### PROBLEM DESCRIPTION
Go through the data and copy each line where the word "Client" shows up.

### Source records

-----

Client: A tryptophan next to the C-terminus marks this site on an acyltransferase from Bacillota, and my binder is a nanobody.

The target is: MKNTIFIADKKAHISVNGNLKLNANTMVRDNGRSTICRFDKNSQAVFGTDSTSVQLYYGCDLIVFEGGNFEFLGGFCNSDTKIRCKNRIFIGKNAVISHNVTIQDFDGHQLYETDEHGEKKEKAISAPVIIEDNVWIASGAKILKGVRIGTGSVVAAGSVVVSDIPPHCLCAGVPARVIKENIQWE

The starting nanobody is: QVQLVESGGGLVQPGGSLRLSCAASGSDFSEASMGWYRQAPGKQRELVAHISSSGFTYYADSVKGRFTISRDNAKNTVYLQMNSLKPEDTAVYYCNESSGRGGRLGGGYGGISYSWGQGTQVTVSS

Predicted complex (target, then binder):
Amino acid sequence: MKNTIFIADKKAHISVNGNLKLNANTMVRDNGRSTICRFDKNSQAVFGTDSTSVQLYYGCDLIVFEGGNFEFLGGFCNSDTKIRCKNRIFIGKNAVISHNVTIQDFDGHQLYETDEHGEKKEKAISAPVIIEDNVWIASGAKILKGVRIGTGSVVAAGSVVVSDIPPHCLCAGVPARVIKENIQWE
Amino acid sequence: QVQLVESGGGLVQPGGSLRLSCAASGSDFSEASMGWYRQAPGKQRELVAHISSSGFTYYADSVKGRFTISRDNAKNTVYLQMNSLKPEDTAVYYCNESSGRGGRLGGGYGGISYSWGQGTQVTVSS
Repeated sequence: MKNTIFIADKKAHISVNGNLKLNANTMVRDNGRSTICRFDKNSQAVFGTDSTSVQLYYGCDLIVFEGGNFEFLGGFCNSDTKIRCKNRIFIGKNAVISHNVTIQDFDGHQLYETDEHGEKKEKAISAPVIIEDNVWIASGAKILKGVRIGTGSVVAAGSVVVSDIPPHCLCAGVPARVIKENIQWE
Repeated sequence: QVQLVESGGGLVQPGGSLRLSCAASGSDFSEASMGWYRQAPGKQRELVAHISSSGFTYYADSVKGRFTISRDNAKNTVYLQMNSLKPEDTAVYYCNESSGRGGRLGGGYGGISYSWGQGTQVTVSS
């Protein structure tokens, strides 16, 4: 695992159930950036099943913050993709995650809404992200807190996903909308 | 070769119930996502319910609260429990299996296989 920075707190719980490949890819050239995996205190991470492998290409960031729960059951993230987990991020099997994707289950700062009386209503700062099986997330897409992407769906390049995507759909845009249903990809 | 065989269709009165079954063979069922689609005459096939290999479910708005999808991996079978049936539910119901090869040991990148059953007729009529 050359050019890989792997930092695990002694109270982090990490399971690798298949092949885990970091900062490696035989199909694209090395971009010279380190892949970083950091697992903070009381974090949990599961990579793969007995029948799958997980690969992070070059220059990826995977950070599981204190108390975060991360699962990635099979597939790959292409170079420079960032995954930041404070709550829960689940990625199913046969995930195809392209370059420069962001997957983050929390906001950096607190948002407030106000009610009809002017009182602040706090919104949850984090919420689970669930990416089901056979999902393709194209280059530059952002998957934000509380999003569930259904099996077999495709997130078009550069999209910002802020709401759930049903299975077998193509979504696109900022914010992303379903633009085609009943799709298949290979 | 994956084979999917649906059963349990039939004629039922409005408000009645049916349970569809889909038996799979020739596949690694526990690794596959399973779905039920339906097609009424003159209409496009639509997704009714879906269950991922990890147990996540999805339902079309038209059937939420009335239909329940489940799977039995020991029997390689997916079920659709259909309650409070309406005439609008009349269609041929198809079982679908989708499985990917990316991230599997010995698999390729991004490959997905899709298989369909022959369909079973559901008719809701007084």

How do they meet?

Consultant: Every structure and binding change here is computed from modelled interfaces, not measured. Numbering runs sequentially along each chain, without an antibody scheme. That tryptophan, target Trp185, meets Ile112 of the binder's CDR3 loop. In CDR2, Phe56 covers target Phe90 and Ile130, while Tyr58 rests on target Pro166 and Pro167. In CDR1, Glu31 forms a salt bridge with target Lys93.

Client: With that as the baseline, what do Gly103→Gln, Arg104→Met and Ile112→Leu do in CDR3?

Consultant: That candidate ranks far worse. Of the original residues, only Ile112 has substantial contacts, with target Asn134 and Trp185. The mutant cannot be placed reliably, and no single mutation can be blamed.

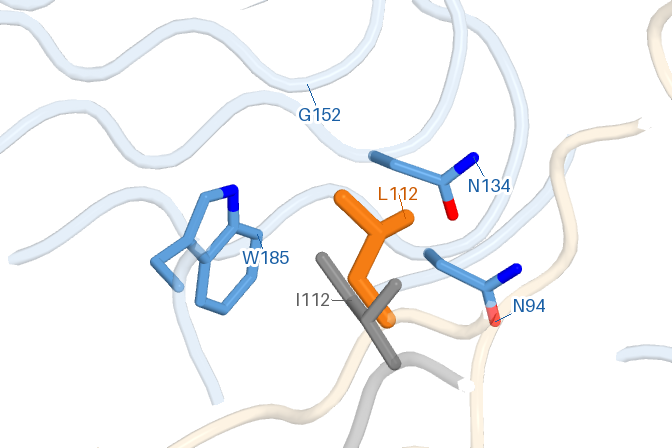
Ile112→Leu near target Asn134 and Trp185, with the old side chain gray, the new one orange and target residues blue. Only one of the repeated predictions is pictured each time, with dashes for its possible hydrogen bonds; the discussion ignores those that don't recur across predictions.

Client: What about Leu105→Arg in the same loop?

-----

### SOLUTION
Client: A tryptophan next to the C-terminus marks this site on an acyltransferase from Bacillota, and my binder is a nanobody.
Client: With that as the baseline, what do Gly103→Gln, Arg104→Met and Ile112→Leu do in CDR3?
Client: What about Leu105→Arg in the same loop?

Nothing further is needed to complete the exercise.